A Review on Coordination Properties of Thiol-Containing Chelating Agents Towards Mercury, Cadmium, and Lead Original paper

What was reviewed?

This paper reviewed how thiol-containing chelating agents bind and help remove three high-priority toxic metals—mercury, cadmium, and lead—from the body. The authors connected clinical practice to coordination chemistry by explaining how sulfhydryl (thiol) groups interact with Hg²⁺, Cd²⁺, and Pb²⁺, and why those binding preferences matter for treatment success. The review compared classic and newer chelators, including BAL (dimercaprol), DMSA (succimer), DMPS (unithiol), d-penicillamine, alpha-lipoic acid and its reduced form (DHLA), and emerging candidates such as MiADMSA, while also discussing pharmacokinetics, toxicity, and practical drug selection.

Who was reviewed?

The review synthesized evidence drawn from human poisoning and overexposure cases (including occupational exposure), supported by animal and in-vitro work that clarifies tissue distribution, excretion pathways, and metal–ligand equilibria. It also integrated laboratory chemistry studies (speciation, stability constants, and structural approaches such as spectroscopy and modeling) to explain why certain chelators perform better for specific metals or exposure forms.

What were the most important findings?

The review aligned drug choice with metal form and target tissue, emphasizing that DMSA is generally preferred for lead poisoning and organic (methyl) mercury exposure due to a better safety profile than older agents, while DMPS is positioned as the preferred option for acute inorganic mercuric salt poisoning. The authors highlighted recurring constraints that shape real-world outcomes: most thiol chelators distribute mainly outside cells and have limited ability to cross the blood–brain barrier, which restricts removal of brain mercury and intracellular cadmium stores. They also underscored clinically relevant tradeoffs, including that DMPS use can coincide with losses of essential trace elements such as zinc and copper, which supports monitoring and replacement during therapy. From a microbiome database standpoint, the key “signal” is absence of direct microbiome data: the review flags gut-related variables (like oral absorption and fecal/biliary excretion) as clinically meaningful, but it does not map those variables to specific microbial shifts.

What are the greatest implications of this review?

Clinicians can use this review as a decision-support bridge between mechanism and bedside chelation choice: match the chelator to the metal species and exposure route, and anticipate limitations in mobilizing intracellular or CNS stores.

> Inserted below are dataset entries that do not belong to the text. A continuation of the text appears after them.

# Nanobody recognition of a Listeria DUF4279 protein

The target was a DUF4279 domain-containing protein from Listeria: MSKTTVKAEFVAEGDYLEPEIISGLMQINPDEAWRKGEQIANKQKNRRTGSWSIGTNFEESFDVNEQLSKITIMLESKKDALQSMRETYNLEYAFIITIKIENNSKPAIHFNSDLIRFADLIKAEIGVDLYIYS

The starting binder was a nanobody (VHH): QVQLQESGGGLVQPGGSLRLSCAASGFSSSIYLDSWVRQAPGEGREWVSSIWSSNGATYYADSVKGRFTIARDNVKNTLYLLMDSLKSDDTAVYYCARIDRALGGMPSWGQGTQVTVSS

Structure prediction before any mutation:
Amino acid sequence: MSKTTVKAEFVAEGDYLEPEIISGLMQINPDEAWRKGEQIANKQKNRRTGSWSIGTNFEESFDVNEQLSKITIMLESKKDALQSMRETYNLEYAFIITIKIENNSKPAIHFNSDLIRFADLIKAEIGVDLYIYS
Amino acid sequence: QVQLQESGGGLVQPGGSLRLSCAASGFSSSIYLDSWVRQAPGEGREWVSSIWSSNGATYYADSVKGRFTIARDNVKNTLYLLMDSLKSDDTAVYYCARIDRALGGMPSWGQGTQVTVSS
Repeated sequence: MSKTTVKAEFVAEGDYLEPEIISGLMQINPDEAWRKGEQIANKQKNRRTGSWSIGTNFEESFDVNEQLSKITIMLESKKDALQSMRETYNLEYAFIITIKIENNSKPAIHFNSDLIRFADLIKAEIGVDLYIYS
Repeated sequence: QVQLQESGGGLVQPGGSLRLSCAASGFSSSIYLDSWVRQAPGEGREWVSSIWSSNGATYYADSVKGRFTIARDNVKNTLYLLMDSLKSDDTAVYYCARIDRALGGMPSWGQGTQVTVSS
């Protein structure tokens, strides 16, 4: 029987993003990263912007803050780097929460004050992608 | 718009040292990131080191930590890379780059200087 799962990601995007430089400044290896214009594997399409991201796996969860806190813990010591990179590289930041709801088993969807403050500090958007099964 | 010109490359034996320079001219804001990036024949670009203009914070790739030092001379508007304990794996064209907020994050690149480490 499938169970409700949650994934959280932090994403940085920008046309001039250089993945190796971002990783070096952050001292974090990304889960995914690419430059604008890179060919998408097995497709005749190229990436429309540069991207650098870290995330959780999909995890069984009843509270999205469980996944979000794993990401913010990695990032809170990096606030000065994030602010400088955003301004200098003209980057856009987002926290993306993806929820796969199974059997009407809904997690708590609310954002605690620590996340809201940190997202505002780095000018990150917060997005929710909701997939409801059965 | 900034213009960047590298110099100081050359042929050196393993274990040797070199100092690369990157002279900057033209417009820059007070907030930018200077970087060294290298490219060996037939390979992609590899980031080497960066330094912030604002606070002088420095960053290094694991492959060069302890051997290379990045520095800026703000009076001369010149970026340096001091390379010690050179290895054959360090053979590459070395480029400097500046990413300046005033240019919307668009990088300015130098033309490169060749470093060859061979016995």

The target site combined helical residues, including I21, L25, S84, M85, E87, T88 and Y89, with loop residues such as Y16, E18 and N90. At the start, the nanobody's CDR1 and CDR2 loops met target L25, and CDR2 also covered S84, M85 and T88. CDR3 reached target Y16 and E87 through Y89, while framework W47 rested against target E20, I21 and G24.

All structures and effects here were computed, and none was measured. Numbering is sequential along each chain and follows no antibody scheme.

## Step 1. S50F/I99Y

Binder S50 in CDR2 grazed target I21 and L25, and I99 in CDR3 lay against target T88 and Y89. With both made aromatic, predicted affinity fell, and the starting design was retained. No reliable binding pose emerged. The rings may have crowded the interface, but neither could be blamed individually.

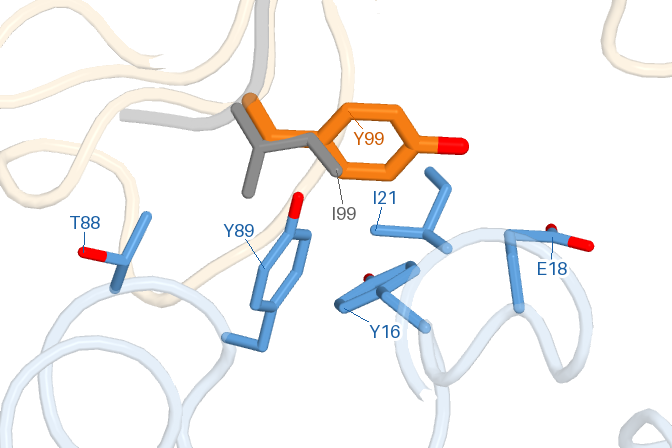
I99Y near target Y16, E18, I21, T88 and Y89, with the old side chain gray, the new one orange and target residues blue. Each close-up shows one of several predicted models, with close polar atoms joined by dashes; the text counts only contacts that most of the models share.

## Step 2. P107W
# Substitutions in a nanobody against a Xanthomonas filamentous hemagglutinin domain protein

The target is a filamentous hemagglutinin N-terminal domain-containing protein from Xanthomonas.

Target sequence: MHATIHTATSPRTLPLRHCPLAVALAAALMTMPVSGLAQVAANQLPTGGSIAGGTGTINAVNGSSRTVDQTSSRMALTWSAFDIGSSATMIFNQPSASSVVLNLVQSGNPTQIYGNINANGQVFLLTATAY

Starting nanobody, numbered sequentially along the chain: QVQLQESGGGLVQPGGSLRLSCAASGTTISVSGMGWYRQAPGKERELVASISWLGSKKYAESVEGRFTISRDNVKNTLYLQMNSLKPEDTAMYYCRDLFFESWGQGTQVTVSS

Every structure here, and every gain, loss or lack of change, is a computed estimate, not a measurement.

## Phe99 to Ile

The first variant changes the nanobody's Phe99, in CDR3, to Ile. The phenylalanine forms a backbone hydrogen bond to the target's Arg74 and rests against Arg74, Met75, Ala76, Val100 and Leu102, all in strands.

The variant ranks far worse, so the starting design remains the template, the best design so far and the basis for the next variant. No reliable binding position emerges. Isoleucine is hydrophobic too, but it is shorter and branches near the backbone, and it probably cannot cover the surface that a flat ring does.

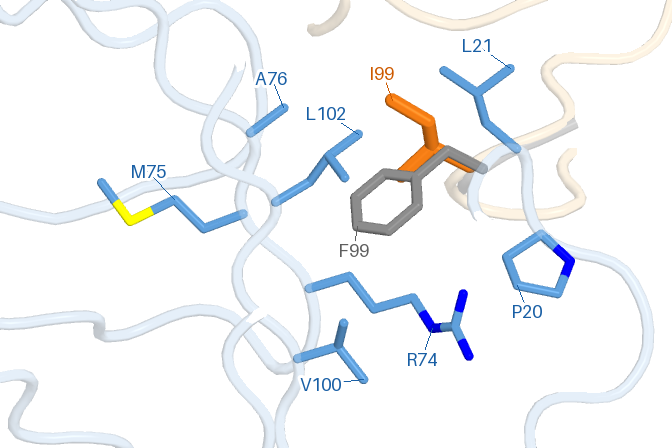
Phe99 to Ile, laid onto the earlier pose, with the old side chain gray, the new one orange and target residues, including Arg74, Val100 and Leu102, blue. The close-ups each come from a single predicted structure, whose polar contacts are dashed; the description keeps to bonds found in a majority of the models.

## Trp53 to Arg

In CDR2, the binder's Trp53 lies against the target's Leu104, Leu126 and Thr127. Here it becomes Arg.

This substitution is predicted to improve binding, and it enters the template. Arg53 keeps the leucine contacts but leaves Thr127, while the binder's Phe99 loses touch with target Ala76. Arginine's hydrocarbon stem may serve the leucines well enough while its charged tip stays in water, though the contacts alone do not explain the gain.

The chemistry framing helps explain why dithiol agents (like DMSA and DMPS) often outperform single-thiol ligands for these metals, and why combination approaches get proposed when deposits sit in hard-to-reach compartments—yet the authors are clear that clinical experience with combinations remains limited. For microbiome-aware practice, the implication is practical rather than taxonomic: because chelation depends partly on gastrointestinal handling and excretion, gut function may influence exposure and elimination, but this paper cannot populate microbiome signature fields beyond noting that no MMA were reported.